- Instructions to follow -
The result should be every line in the data below that carries the string "bonds".

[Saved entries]
┌──
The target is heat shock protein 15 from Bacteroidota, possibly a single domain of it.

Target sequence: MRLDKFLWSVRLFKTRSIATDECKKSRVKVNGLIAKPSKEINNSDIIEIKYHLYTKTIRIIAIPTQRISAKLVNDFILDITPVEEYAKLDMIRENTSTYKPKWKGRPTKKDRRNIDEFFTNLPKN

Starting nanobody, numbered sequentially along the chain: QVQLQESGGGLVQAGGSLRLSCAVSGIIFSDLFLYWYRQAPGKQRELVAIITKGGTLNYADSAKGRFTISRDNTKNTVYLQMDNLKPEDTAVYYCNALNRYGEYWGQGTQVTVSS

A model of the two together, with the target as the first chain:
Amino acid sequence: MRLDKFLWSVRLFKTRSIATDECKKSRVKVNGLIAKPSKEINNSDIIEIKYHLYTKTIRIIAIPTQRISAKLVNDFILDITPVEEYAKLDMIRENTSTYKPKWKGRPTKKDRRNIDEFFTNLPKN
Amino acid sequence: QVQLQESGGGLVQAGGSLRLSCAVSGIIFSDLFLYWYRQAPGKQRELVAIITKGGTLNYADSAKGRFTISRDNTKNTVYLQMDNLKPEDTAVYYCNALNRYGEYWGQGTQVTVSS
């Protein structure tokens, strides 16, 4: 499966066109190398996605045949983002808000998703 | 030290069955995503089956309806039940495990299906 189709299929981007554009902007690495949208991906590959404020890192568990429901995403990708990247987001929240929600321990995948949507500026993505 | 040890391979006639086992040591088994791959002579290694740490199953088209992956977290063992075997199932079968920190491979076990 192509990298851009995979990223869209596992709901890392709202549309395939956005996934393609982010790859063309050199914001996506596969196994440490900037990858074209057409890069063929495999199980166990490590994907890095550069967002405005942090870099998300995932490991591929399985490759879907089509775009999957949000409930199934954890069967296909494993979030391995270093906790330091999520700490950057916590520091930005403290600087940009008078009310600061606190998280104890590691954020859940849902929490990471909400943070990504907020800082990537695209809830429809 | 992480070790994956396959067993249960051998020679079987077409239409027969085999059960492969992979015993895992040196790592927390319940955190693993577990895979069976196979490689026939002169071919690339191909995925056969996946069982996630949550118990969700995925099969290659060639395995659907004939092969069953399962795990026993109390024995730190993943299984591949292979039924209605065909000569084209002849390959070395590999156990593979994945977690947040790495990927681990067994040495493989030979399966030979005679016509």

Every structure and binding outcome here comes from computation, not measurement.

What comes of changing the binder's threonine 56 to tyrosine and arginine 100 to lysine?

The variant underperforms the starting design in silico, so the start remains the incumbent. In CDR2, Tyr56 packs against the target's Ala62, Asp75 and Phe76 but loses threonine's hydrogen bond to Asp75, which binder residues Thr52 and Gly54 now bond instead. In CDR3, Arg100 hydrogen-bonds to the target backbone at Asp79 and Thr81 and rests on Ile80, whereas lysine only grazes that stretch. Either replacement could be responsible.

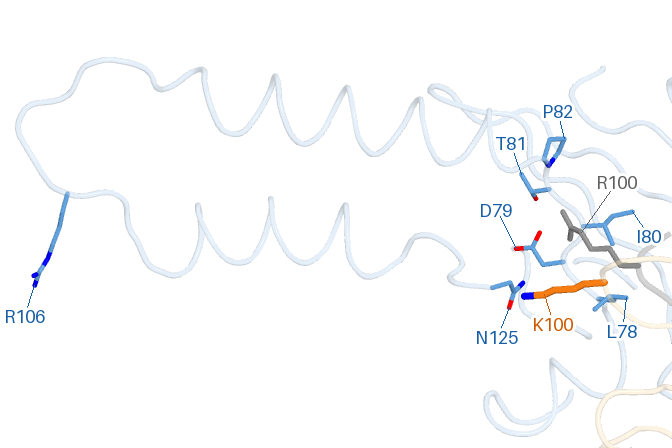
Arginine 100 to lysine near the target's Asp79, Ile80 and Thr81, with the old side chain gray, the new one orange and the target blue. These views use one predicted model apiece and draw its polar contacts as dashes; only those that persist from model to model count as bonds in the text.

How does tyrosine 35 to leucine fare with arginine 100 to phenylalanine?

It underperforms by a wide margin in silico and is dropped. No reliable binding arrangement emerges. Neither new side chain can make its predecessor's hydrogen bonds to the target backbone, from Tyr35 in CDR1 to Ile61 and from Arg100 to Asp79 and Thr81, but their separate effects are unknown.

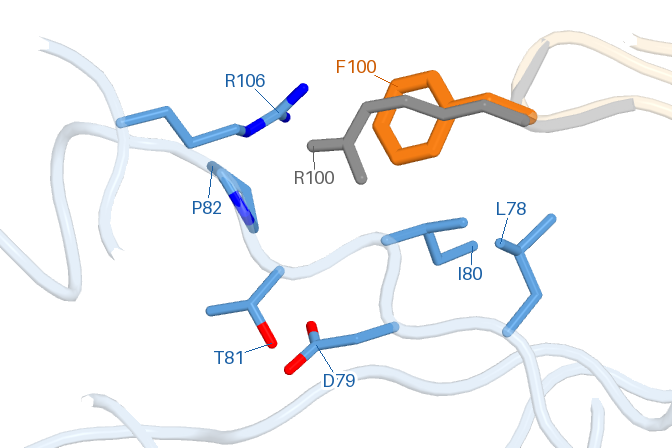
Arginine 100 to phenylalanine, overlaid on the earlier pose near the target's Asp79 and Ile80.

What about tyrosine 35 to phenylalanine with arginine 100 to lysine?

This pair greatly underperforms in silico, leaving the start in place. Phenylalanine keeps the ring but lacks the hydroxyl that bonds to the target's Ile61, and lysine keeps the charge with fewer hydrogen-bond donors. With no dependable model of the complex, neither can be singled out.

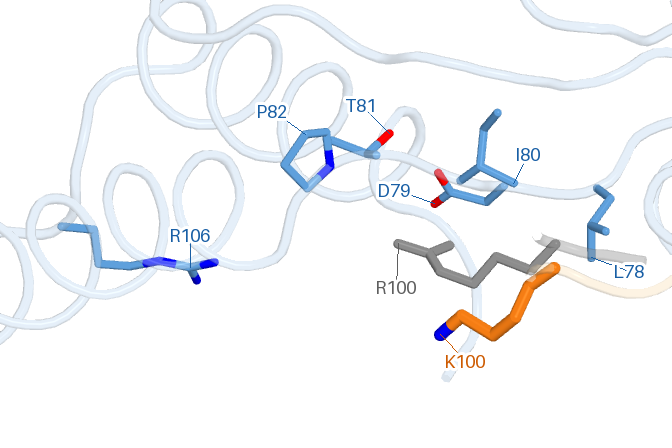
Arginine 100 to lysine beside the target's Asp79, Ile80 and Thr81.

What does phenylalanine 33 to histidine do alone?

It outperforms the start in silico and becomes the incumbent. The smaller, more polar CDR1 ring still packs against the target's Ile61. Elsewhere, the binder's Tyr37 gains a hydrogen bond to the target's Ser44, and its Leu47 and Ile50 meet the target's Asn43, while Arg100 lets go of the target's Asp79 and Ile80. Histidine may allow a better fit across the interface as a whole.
└──
- Response -
The variant underperforms the starting design in silico, so the start remains the incumbent. In CDR2, Tyr56 packs against the target's Ala62, Asp75 and Phe76 but loses threonine's hydrogen bond to Asp75, which binder residues Thr52 and Gly54 now bond instead. In CDR3, Arg100 hydrogen-bonds to the target backbone at Asp79 and Thr81 and rests on Ile80, whereas lysine only grazes that stretch. Either replacement could be responsible.
Arginine 100 to lysine near the target's Asp79, Ile80 and Thr81, with the old side chain gray, the new one orange and the target blue. These views use one predicted model apiece and draw its polar contacts as dashes; only those that persist from model to model count as bonds in the text.
It underperforms by a wide margin in silico and is dropped. No reliable binding arrangement emerges. Neither new side chain can make its predecessor's hydrogen bonds to the target backbone, from Tyr35 in CDR1 to Ile61 and from Arg100 to Asp79 and Thr81, but their separate effects are unknown.
This pair greatly underperforms in silico, leaving the start in place. Phenylalanine keeps the ring but lacks the hydroxyl that bonds to the target's Ile61, and lysine keeps the charge with fewer hydrogen-bond donors. With no dependable model of the complex, neither can be singled out.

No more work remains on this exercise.